第一章

 

  一个月白风低杀不死人的夜晚……

  为了得到一根天使的羽毛,让自己的魔法药剂最终配齐品种,蓝羽菲只能压抑着内心的恐惧,哆哆嗦嗦地举着袖珍手电筒,沿着森林的小径小心翼翼地向前走。

  “麟曦湖……不要和我玩啊,白天还在这里,现在怎么会看不到……”

  当郁郁葱葱的树冠遮住了银色的月光时,猫头鹰的叫声恐怕是暗夜中最恐怖的声响了,就算蓝羽菲已经做好了足够的心理准备,也没办法在听到这种声音的时候还能继续泰然自若。

  手电筒在一个激灵之后,从她满是冷汗的手中滑脱,在空中翻腾三周半,并被她那双魔爪笨拙地捞了无数次后未果,最终“啪”地一声摔在地上,任她拿起来怎么摇晃也不肯在帮她照明了。

  “没天理呀!”她跪坐在地上,抱着早已罢工的手电筒轻声哀叹,随后又似乎觉察到了什么,像只丢了魂的小老鼠一样四下张望。

  “啊!不要啊!”四下一片寂静,恍惚中似乎传来女子的尖叫声。

  嗯?三更半夜在丛林里尖叫的女人??

  有!问!题!

  暂时把恐惧抛在脑后,蓝羽菲竖起耳朵辨清方向,并缓缓向声音传来的地方挪去。

  “不要不要,有话您慢慢说!”女人的声音好似半哄半求,反而害怕的成份非常稀有。

  “慢慢说个屁!”男人的声音夹杂着不少愤怒,“你让那个老不死的快点把我的东西还来!”

  “啊…老…”老不死的?啊?没听错吧!

  嘶嘶……好像是女人口吐白沫的声音。

  “少跟我装蒜!你们这帮人一个比一个能骗能哄,再上你们的当,我就是没脑子!下辈子我转猪转狗也不会再回去了!你让那个老东西考虑清楚!”
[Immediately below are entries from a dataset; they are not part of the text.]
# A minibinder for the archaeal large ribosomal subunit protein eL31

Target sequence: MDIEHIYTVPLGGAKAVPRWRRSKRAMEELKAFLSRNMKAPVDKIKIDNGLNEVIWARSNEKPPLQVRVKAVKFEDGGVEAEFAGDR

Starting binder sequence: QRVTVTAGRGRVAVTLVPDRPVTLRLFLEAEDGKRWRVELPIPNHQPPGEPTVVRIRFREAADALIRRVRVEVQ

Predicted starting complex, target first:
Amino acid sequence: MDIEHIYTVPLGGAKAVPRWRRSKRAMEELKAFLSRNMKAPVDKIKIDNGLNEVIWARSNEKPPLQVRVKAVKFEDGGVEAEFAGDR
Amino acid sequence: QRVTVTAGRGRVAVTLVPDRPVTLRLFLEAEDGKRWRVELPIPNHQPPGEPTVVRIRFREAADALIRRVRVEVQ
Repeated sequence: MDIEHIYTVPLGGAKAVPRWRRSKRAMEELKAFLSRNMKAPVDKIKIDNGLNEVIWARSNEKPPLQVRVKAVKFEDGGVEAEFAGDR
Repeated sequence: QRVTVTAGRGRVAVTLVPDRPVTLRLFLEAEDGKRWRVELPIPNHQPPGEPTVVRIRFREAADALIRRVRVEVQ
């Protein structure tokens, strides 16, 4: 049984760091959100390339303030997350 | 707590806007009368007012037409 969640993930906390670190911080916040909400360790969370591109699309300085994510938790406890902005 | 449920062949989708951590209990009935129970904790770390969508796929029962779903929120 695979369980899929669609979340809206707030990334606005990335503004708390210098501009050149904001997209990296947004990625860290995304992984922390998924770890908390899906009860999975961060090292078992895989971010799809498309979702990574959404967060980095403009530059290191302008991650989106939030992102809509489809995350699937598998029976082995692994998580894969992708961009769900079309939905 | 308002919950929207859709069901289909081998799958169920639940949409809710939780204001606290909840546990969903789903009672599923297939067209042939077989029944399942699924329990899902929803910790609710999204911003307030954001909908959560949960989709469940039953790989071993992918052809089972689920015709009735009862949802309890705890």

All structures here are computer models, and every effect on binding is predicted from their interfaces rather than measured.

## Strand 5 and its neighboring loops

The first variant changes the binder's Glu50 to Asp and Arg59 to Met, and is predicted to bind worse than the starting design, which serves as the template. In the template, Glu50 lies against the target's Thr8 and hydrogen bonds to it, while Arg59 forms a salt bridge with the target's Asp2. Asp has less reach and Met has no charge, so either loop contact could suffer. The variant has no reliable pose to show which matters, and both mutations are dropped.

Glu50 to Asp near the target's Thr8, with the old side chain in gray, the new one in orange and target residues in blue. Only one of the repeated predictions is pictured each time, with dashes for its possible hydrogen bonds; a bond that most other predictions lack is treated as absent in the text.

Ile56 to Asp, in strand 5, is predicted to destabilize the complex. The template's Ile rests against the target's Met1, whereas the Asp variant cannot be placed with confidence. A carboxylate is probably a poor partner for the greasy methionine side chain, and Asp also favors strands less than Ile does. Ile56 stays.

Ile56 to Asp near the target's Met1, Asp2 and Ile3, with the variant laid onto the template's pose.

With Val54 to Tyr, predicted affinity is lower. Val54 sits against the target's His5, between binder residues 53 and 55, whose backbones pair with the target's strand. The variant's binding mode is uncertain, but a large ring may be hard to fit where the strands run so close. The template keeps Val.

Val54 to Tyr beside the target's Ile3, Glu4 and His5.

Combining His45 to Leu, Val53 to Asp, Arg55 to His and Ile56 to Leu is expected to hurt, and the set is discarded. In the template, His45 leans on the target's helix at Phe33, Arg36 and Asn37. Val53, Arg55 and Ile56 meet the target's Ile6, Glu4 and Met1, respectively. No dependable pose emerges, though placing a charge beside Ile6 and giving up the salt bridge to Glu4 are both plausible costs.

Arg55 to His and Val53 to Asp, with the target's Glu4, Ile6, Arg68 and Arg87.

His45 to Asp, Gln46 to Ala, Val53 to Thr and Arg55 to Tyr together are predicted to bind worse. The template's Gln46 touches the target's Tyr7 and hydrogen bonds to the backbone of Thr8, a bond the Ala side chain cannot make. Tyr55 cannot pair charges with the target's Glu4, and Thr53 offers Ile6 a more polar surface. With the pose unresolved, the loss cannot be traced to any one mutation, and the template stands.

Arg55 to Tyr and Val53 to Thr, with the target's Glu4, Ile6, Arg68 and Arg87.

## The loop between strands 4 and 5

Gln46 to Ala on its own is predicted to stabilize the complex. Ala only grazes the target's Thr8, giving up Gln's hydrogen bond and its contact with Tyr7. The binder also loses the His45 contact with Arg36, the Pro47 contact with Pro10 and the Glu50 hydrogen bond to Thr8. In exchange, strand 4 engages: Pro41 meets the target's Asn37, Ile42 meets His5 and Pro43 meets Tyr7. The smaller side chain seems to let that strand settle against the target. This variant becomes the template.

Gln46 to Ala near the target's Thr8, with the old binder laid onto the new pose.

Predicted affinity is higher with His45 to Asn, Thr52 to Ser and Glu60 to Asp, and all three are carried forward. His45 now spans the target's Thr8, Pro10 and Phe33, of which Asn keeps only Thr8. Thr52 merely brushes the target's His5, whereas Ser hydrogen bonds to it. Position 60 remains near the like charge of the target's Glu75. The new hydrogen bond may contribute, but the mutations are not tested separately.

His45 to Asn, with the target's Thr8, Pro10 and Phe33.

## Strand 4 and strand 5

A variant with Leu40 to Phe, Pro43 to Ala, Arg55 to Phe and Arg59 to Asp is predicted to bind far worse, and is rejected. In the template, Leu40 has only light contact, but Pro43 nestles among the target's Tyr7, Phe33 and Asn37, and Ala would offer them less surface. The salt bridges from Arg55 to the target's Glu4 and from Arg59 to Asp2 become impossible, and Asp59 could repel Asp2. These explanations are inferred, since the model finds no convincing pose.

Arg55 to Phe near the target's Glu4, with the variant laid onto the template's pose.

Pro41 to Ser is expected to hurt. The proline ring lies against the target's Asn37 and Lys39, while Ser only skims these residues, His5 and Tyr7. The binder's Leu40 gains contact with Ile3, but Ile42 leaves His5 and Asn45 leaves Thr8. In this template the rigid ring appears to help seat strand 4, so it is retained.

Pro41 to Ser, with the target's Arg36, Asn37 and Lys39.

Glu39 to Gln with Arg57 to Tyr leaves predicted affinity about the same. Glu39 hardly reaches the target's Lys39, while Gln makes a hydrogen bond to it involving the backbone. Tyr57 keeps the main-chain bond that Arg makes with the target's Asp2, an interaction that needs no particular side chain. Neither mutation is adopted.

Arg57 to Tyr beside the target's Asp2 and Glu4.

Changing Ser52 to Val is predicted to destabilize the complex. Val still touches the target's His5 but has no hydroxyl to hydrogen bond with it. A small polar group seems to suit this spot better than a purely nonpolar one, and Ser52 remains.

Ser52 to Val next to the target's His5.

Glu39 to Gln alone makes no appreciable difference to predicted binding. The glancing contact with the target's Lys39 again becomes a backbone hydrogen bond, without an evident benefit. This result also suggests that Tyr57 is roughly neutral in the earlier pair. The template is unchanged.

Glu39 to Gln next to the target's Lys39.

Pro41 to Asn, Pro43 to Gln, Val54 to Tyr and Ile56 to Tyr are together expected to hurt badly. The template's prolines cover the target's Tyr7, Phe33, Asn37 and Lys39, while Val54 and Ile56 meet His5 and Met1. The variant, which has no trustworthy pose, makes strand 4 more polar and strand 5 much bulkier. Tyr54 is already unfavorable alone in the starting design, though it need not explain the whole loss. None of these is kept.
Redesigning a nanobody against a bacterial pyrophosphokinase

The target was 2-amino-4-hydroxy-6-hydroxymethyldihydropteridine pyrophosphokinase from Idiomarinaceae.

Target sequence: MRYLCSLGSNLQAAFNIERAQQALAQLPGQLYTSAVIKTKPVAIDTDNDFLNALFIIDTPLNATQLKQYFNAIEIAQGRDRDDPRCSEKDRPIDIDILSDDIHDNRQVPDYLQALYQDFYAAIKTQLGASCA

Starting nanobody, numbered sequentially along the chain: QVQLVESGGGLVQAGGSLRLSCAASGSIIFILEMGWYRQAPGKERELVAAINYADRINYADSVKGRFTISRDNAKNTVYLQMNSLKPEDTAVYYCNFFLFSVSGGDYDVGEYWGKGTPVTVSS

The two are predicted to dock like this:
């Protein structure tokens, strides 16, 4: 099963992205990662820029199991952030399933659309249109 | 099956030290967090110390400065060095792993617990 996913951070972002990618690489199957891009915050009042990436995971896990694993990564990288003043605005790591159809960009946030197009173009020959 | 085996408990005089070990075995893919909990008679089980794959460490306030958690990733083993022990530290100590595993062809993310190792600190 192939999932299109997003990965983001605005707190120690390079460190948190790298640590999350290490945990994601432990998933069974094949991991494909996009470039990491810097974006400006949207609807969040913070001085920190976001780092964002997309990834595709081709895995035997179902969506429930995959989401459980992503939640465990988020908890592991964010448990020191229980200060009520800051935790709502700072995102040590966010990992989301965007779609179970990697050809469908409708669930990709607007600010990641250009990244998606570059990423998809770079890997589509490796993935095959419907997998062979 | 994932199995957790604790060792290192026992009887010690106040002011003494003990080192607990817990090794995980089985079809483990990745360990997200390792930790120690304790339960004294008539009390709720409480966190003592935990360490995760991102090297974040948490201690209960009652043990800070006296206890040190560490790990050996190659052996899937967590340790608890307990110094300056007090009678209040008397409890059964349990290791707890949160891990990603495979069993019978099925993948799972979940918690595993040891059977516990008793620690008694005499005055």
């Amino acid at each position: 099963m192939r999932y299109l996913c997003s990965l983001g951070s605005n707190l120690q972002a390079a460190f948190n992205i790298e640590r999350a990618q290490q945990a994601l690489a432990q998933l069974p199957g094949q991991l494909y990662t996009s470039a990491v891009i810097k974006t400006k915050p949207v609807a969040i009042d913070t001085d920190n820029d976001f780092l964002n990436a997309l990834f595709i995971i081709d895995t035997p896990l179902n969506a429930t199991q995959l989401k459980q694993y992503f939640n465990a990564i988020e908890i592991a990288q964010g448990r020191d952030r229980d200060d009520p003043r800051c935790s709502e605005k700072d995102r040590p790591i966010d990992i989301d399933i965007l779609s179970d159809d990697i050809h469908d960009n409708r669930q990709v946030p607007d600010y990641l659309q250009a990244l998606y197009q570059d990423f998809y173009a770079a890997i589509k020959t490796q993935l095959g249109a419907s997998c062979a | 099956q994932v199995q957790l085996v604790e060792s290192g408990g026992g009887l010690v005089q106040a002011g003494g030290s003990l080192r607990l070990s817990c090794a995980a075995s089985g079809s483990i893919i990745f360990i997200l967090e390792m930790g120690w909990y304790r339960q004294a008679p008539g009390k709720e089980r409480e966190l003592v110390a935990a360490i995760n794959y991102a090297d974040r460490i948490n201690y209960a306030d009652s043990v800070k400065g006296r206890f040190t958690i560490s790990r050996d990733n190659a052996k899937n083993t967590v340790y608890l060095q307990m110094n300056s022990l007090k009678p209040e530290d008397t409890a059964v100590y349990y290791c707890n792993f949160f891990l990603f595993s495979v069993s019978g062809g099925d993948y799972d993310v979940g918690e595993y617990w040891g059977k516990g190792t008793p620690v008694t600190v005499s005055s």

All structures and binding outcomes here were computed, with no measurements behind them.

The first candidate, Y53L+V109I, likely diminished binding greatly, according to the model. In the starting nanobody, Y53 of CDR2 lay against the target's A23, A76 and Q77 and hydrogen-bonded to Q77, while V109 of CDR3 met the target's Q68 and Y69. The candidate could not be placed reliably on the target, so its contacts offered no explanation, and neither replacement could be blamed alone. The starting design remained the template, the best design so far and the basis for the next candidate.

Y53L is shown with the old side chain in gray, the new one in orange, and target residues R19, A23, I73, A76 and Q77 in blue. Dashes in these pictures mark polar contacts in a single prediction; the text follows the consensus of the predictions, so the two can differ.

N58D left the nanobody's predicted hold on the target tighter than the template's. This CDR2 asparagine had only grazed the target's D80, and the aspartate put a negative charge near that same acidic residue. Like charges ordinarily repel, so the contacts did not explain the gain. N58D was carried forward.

  “想不到月寒大人您的脾气不小啊,呵…呵…”女人的声音变得圆滑了很多,又干笑了两声,“可是这本来就是你们之间的事情,您抓了我也解决不了问题啊……”

  男人没有马上说话,空气又再一次凝结了。

  蓝羽菲提着小胆拔开了茂密的灌木,想看看说话人到底是什么模样,却在那一瞬间发现银色的月亮正金煌煌地飘动在眼前。那是水的波纹,随着风的吹拂而飘散,风止又汇聚。

  麟曦湖!!

  神啊!神果然与我同在!

  好像拣回了条命一样,蓝羽菲拍了拍自己惊喜过度而略显僵硬的脸,总算找到你了!

  正考虑如何穿越面前的灌木屏障时,男人的声音又再次响起。

  “不要再逼我了,你们都清楚得很,不把东西还给我,我就永远也找不到她。”这一次,他好像变了一个人一样,声音中没了愤怒,只剩下一丝苍凉。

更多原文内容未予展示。